TASK TO COMPLETE =>
Where a line in the data below includes the word "also", count it. State the total and nothing more.
MATERIAL SHOWN below:
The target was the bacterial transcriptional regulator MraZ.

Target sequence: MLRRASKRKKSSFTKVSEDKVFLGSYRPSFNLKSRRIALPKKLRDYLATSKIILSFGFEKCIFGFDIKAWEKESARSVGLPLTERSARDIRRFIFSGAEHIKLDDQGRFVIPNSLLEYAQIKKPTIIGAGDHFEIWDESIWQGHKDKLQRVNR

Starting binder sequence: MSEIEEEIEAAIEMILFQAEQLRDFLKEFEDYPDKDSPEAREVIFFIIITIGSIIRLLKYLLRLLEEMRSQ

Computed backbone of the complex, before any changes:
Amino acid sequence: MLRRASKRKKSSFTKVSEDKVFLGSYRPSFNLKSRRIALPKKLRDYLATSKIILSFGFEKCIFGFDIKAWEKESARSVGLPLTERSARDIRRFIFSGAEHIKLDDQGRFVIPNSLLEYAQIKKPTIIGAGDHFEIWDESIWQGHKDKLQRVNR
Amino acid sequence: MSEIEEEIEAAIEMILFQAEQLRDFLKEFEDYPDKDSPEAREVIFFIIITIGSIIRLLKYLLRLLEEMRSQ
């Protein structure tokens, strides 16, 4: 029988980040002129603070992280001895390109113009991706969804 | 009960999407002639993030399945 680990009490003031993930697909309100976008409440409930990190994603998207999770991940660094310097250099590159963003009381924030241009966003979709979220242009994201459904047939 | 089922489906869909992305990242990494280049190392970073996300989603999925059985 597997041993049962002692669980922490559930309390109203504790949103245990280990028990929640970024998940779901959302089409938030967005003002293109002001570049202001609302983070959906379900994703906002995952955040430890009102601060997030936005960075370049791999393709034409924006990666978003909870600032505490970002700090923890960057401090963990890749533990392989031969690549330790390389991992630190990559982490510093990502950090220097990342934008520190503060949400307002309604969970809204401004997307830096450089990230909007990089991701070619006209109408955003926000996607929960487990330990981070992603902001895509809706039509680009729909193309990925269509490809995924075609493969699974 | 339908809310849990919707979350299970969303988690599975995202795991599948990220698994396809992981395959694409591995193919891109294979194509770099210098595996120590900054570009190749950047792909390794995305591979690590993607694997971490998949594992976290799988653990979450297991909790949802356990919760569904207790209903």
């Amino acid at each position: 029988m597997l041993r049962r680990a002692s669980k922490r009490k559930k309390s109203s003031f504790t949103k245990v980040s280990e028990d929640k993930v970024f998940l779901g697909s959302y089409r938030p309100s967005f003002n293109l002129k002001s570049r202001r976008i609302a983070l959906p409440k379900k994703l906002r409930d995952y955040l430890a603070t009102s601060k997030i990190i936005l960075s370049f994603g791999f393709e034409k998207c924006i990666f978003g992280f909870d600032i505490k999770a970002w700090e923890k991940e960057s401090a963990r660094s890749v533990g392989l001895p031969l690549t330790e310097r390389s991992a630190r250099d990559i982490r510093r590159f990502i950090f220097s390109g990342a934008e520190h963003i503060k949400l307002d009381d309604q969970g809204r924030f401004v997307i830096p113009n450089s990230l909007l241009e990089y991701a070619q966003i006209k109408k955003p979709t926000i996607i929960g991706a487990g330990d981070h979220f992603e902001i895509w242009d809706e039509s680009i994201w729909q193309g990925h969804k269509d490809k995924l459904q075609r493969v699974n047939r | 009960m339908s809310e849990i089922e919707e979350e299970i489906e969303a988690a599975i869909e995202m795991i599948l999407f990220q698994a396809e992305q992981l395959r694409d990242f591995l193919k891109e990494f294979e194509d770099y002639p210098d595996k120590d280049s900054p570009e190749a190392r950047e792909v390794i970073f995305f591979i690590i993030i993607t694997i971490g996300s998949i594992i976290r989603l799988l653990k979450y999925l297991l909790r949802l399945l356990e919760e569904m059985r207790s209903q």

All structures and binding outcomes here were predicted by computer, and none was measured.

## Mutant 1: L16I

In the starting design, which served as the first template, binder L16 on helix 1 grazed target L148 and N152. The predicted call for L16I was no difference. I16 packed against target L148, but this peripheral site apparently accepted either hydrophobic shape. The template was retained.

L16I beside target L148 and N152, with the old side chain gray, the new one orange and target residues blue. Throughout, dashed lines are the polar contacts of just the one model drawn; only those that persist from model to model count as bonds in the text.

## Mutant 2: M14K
End of MATERIAL SHOWN.
MATERIAL SHOWN below:
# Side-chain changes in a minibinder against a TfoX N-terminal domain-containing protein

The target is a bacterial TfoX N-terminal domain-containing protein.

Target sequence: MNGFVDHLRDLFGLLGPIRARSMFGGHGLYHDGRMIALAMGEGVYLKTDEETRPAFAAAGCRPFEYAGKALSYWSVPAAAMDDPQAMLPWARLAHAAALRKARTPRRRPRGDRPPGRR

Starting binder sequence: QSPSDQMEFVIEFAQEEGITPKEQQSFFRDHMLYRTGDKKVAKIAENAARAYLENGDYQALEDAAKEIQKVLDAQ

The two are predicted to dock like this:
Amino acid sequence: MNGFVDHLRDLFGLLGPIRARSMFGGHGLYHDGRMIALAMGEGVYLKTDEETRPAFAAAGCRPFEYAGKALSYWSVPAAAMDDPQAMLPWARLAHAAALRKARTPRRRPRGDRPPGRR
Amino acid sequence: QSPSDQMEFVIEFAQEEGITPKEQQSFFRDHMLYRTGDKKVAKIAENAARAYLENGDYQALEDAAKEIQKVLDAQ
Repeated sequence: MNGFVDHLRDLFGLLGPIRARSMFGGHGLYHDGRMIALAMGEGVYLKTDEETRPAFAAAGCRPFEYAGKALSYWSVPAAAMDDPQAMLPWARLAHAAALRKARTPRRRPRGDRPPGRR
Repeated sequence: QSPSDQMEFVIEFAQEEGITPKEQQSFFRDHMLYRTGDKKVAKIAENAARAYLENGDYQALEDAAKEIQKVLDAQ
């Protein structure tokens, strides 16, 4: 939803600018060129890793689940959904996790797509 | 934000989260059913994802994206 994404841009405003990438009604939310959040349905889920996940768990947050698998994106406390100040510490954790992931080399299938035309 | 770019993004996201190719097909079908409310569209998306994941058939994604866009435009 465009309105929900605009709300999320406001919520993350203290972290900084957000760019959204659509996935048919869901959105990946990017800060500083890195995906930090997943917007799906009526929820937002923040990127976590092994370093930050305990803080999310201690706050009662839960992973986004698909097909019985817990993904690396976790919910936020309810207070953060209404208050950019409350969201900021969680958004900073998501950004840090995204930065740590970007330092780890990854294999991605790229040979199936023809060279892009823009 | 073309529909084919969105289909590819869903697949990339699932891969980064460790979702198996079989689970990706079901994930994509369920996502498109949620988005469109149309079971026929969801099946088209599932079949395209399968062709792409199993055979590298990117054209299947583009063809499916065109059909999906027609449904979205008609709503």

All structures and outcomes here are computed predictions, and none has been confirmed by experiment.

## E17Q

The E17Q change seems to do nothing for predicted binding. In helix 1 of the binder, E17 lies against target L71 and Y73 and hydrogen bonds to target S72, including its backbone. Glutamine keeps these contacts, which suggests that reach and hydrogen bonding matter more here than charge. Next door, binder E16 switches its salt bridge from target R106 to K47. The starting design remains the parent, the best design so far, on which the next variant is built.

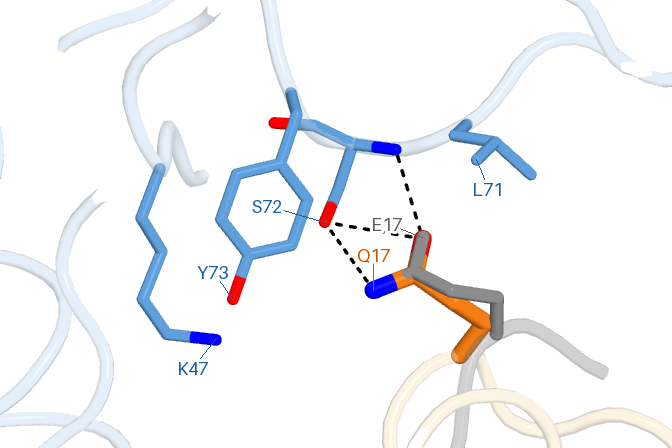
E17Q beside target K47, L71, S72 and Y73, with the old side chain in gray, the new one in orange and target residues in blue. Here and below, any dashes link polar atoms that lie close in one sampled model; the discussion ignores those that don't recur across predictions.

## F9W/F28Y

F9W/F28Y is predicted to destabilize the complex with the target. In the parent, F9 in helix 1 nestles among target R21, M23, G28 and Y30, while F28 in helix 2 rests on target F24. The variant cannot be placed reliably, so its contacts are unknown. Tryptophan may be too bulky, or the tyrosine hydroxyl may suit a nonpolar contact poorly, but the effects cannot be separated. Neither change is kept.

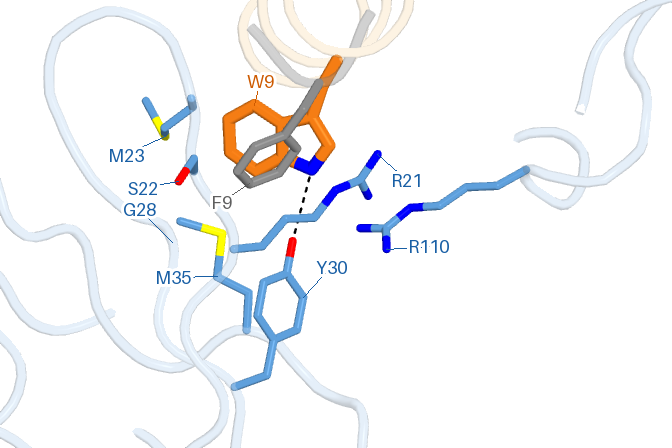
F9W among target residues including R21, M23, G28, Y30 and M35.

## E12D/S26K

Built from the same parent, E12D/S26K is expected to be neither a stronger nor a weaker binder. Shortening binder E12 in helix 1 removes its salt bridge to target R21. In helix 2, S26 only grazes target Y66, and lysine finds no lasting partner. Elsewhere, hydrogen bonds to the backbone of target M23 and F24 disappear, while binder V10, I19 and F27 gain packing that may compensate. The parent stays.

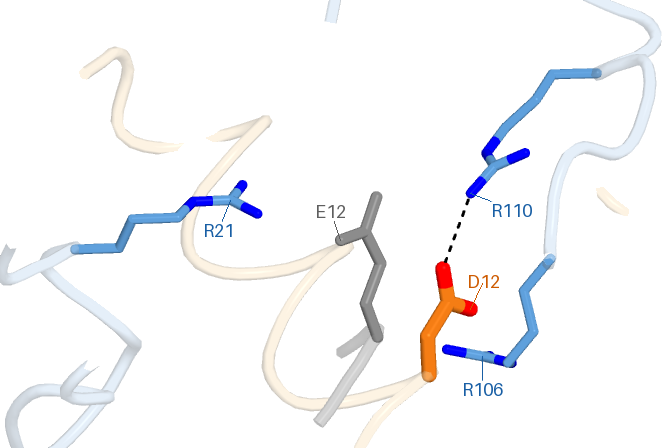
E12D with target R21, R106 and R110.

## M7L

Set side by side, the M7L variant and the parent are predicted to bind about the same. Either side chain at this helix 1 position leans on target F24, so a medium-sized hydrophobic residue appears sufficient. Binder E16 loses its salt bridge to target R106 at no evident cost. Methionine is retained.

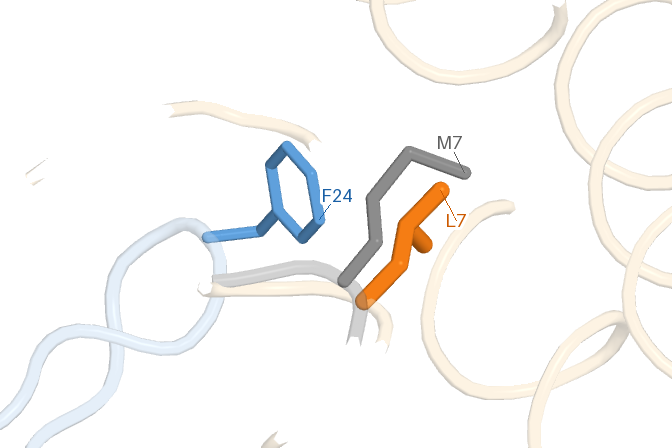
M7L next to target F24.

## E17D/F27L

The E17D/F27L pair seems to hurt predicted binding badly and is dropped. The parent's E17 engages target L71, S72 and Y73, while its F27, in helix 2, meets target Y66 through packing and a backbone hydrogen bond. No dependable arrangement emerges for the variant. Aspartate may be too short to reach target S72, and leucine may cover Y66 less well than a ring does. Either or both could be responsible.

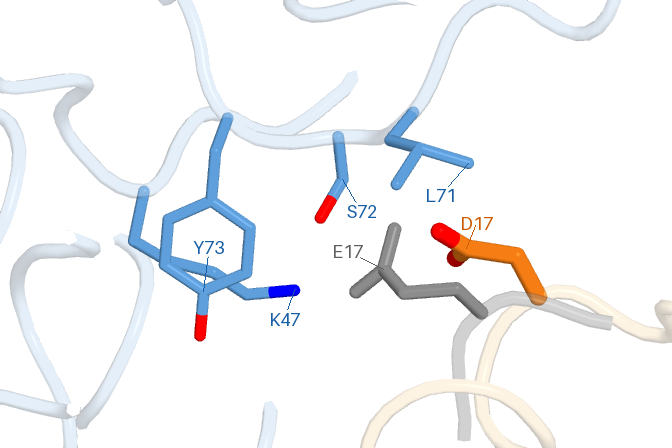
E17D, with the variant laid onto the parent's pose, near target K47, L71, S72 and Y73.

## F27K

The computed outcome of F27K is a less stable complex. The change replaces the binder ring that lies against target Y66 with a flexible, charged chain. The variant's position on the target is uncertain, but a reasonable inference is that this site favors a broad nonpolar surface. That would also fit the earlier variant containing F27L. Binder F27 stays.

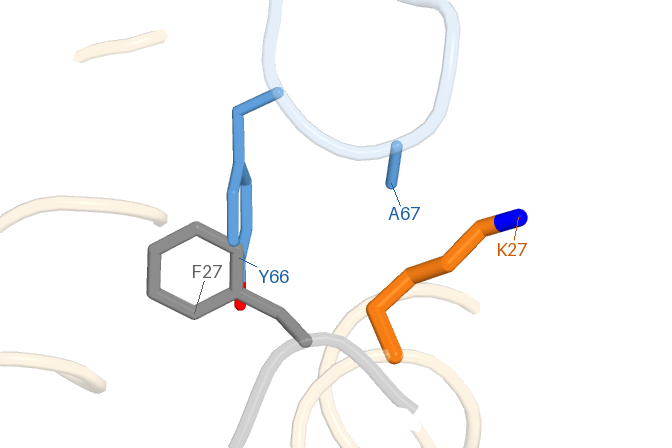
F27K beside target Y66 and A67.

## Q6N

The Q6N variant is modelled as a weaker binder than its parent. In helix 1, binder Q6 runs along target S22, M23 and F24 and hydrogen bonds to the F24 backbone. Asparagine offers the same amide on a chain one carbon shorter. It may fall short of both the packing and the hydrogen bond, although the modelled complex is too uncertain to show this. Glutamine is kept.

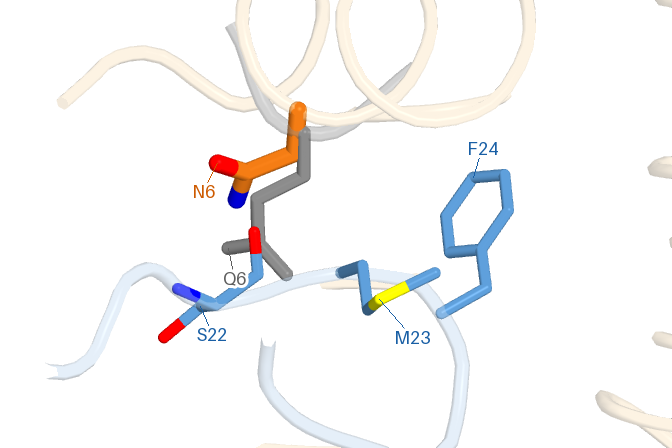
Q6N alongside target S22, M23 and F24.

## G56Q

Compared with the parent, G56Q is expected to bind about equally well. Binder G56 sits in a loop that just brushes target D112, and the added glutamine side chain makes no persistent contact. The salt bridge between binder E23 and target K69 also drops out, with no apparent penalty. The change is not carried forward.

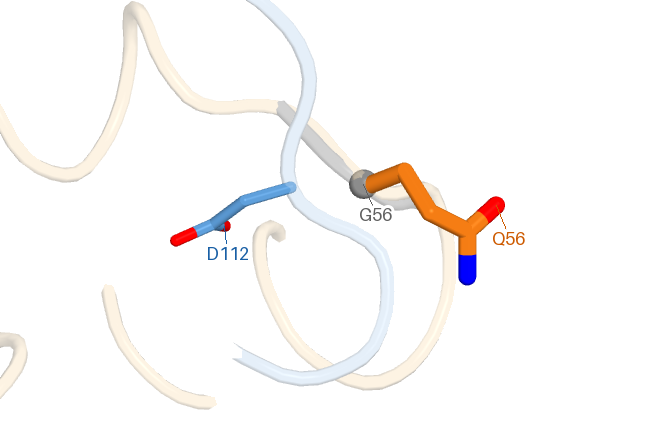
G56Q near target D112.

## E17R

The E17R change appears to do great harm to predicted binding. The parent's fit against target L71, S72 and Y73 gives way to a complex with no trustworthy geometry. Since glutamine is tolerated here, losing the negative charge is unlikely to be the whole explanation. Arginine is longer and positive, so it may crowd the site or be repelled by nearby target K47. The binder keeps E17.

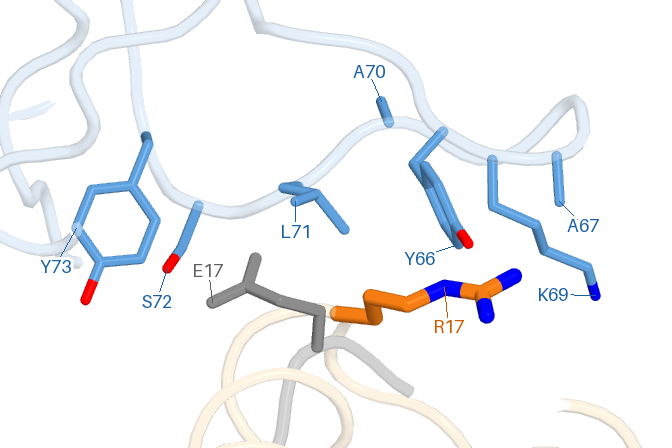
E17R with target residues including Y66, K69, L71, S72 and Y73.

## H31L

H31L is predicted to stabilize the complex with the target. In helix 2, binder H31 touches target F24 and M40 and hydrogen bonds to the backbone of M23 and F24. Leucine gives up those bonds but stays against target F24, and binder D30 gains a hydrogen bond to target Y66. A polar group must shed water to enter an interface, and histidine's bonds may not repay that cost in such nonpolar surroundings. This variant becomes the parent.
End of MATERIAL SHOWN.
SOLVED EXERCISE =>
2